--- START ---

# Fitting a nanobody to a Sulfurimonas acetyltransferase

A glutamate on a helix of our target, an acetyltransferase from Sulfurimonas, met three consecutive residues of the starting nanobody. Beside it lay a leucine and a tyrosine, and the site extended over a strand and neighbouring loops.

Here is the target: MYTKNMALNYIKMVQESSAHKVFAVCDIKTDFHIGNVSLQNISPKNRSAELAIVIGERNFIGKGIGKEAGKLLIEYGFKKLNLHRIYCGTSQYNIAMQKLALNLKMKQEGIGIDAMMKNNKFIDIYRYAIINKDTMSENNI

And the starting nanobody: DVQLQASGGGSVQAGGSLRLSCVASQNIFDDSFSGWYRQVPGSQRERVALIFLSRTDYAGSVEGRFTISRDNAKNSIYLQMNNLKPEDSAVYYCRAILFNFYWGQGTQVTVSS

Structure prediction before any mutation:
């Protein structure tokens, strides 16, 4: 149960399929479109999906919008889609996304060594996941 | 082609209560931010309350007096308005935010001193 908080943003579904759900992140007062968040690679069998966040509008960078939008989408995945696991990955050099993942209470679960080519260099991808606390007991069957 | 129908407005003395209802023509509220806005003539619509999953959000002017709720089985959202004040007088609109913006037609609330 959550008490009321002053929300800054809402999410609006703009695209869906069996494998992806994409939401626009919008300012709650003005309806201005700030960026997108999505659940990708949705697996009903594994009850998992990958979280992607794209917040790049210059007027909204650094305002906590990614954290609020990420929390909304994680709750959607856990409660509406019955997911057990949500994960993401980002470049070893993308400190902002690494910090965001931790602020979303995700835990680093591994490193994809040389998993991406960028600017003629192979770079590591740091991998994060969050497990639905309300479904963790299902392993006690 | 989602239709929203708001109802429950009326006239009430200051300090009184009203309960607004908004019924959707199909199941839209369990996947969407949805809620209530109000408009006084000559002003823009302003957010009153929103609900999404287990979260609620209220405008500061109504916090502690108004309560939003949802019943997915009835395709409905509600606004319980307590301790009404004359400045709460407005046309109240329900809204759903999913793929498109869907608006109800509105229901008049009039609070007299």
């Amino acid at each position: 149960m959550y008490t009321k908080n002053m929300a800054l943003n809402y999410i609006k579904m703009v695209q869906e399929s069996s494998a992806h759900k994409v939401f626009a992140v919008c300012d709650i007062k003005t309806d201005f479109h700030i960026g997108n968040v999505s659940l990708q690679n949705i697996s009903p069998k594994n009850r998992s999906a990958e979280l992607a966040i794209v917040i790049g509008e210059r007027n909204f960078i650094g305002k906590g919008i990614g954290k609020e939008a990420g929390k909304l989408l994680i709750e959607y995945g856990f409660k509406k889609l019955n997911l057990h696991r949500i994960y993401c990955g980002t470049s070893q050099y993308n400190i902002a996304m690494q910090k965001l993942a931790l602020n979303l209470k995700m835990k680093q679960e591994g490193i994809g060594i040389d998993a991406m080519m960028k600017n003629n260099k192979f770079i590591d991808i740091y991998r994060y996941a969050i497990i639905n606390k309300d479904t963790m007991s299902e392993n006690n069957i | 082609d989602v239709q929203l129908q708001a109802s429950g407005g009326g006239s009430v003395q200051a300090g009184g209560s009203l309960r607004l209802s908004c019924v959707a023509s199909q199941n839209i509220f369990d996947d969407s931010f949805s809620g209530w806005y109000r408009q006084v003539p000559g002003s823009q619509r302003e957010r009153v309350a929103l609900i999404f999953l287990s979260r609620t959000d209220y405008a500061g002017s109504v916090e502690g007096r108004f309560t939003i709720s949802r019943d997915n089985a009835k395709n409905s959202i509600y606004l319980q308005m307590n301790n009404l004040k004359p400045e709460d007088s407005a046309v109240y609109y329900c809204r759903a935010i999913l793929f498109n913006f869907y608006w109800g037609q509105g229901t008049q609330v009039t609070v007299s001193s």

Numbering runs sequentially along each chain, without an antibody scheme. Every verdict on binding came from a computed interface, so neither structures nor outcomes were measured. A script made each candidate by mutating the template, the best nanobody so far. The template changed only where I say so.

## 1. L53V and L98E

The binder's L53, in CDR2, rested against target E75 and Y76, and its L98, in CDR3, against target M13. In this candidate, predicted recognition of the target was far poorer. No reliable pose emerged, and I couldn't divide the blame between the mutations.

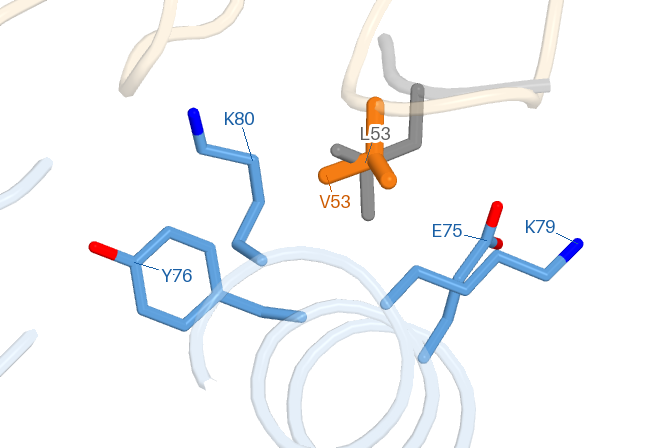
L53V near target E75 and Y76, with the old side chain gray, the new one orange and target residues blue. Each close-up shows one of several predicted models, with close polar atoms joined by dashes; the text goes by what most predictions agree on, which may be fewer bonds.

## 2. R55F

--- END ---

What you should do.
Looking back over the records above, in how many lines does the word "acetyltransferase" occur? Give the number alone.

Task solution.
2